***** RECORDS TO USE

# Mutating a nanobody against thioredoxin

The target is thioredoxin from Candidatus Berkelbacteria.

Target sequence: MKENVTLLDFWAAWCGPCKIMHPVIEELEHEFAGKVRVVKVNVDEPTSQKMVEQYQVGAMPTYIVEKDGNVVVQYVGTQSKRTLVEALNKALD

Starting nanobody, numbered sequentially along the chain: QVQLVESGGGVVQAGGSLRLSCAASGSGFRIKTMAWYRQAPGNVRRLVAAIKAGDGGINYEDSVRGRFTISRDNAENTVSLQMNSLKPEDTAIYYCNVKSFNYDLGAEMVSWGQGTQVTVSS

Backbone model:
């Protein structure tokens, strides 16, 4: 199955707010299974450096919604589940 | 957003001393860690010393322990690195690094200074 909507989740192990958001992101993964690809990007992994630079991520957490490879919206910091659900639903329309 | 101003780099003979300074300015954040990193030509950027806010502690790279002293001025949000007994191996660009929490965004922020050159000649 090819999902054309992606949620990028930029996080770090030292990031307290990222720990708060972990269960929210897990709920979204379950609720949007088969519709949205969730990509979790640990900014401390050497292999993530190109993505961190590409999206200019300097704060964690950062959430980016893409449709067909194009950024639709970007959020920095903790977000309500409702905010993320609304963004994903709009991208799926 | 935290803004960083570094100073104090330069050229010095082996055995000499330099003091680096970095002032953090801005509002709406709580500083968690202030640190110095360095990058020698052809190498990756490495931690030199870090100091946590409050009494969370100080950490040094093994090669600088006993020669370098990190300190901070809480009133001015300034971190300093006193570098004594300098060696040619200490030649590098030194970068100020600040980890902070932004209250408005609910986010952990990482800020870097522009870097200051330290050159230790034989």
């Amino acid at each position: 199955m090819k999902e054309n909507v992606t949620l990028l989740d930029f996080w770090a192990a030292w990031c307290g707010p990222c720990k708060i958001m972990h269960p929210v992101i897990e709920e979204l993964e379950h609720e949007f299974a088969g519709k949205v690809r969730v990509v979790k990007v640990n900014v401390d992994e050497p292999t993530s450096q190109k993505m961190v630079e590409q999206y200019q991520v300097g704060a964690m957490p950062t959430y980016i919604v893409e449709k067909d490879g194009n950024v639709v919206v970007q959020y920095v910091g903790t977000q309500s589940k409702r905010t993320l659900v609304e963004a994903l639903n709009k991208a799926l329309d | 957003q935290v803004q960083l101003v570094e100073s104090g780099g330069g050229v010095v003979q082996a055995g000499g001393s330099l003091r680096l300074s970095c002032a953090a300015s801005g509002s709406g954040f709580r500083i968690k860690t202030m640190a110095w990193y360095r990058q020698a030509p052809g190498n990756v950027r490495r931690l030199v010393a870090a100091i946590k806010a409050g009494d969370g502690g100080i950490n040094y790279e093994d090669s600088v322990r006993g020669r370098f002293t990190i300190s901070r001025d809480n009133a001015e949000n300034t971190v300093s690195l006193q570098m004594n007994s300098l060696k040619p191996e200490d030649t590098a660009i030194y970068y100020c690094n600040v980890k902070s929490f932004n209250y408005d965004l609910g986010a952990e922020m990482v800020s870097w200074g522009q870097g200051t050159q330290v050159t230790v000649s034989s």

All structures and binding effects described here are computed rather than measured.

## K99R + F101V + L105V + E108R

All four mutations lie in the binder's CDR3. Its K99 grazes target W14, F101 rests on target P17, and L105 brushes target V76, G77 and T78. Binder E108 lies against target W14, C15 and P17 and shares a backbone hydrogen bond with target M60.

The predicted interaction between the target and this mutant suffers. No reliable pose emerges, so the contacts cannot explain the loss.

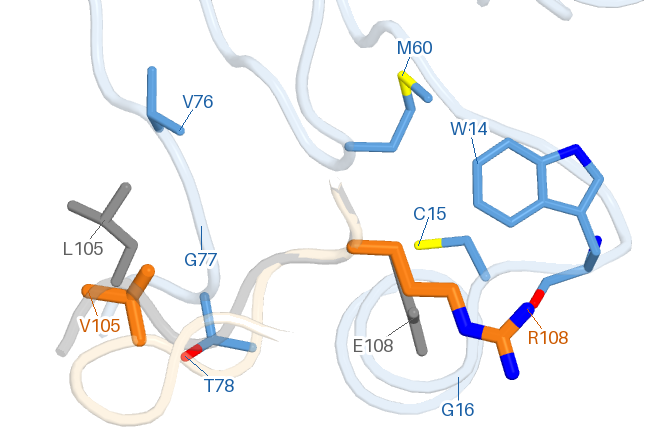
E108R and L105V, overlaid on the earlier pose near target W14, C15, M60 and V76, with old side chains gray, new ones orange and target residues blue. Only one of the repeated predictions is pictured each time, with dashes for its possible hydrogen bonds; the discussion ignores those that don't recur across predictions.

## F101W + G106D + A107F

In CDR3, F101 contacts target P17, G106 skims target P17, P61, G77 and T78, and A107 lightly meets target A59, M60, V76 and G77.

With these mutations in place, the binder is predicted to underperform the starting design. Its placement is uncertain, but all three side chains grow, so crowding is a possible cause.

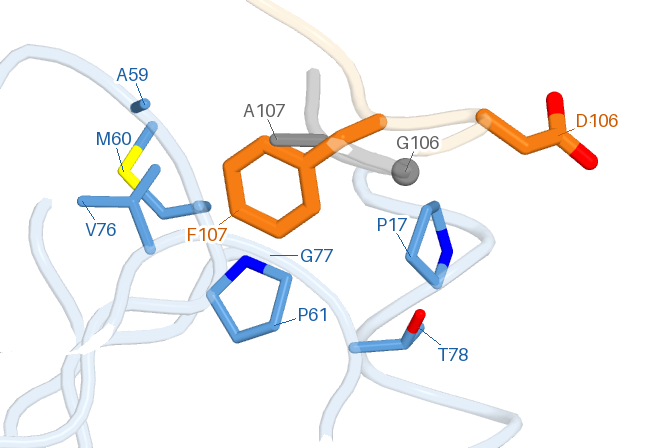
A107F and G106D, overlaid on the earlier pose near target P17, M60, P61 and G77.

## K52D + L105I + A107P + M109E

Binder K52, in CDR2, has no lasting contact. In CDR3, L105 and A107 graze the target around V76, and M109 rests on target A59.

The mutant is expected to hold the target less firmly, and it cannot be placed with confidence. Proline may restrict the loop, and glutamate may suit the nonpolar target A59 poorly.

**********

EXERCISE BRIEF: Would you please transcribe the listing in full, exactly, while omitting the images?

REPLY TO THE EXERCISE:
# Mutating a nanobody against thioredoxin

The target is thioredoxin from Candidatus Berkelbacteria.

Target sequence: MKENVTLLDFWAAWCGPCKIMHPVIEELEHEFAGKVRVVKVNVDEPTSQKMVEQYQVGAMPTYIVEKDGNVVVQYVGTQSKRTLVEALNKALD

Starting nanobody, numbered sequentially along the chain: QVQLVESGGGVVQAGGSLRLSCAASGSGFRIKTMAWYRQAPGNVRRLVAAIKAGDGGINYEDSVRGRFTISRDNAENTVSLQMNSLKPEDTAIYYCNVKSFNYDLGAEMVSWGQGTQVTVSS

Backbone model:
């Protein structure tokens, strides 16, 4: 199955707010299974450096919604589940 | 957003001393860690010393322990690195690094200074 909507989740192990958001992101993964690809990007992994630079991520957490490879919206910091659900639903329309 | 101003780099003979300074300015954040990193030509950027806010502690790279002293001025949000007994191996660009929490965004922020050159000649 090819999902054309992606949620990028930029996080770090030292990031307290990222720990708060972990269960929210897990709920979204379950609720949007088969519709949205969730990509979790640990900014401390050497292999993530190109993505961190590409999206200019300097704060964690950062959430980016893409449709067909194009950024639709970007959020920095903790977000309500409702905010993320609304963004994903709009991208799926 | 935290803004960083570094100073104090330069050229010095082996055995000499330099003091680096970095002032953090801005509002709406709580500083968690202030640190110095360095990058020698052809190498990756490495931690030199870090100091946590409050009494969370100080950490040094093994090669600088006993020669370098990190300190901070809480009133001015300034971190300093006193570098004594300098060696040619200490030649590098030194970068100020600040980890902070932004209250408005609910986010952990990482800020870097522009870097200051330290050159230790034989």
């Amino acid at each position: 199955m090819k999902e054309n909507v992606t949620l990028l989740d930029f996080w770090a192990a030292w990031c307290g707010p990222c720990k708060i958001m972990h269960p929210v992101i897990e709920e979204l993964e379950h609720e949007f299974a088969g519709k949205v690809r969730v990509v979790k990007v640990n900014v401390d992994e050497p292999t993530s450096q190109k993505m961190v630079e590409q999206y200019q991520v300097g704060a964690m957490p950062t959430y980016i919604v893409e449709k067909d490879g194009n950024v639709v919206v970007q959020y920095v910091g903790t977000q309500s589940k409702r905010t993320l659900v609304e963004a994903l639903n709009k991208a799926l329309d | 957003q935290v803004q960083l101003v570094e100073s104090g780099g330069g050229v010095v003979q082996a055995g000499g001393s330099l003091r680096l300074s970095c002032a953090a300015s801005g509002s709406g954040f709580r500083i968690k860690t202030m640190a110095w990193y360095r990058q020698a030509p052809g190498n990756v950027r490495r931690l030199v010393a870090a100091i946590k806010a409050g009494d969370g502690g100080i950490n040094y790279e093994d090669s600088v322990r006993g020669r370098f002293t990190i300190s901070r001025d809480n009133a001015e949000n300034t971190v300093s690195l006193q570098m004594n007994s300098l060696k040619p191996e200490d030649t590098a660009i030194y970068y100020c690094n600040v980890k902070s929490f932004n209250y408005d965004l609910g986010a952990e922020m990482v800020s870097w200074g522009q870097g200051t050159q330290v050159t230790v000649s034989s």

All structures and binding effects described here are computed rather than measured.

## K99R + F101V + L105V + E108R

All four mutations lie in the binder's CDR3. Its K99 grazes target W14, F101 rests on target P17, and L105 brushes target V76, G77 and T78. Binder E108 lies against target W14, C15 and P17 and shares a backbone hydrogen bond with target M60.

The predicted interaction between the target and this mutant suffers. No reliable pose emerges, so the contacts cannot explain the loss.

E108R and L105V, overlaid on the earlier pose near target W14, C15, M60 and V76, with old side chains gray, new ones orange and target residues blue. Only one of the repeated predictions is pictured each time, with dashes for its possible hydrogen bonds; the discussion ignores those that don't recur across predictions.

## F101W + G106D + A107F

In CDR3, F101 contacts target P17, G106 skims target P17, P61, G77 and T78, and A107 lightly meets target A59, M60, V76 and G77.

With these mutations in place, the binder is predicted to underperform the starting design. Its placement is uncertain, but all three side chains grow, so crowding is a possible cause.

A107F and G106D, overlaid on the earlier pose near target P17, M60, P61 and G77.

## K52D + L105I + A107P + M109E

Binder K52, in CDR2, has no lasting contact. In CDR3, L105 and A107 graze the target around V76, and M109 rests on target A59.

The mutant is expected to hold the target less firmly, and it cannot be placed with confidence. Proline may restrict the loop, and glutamate may suit the nonpolar target A59 poorly.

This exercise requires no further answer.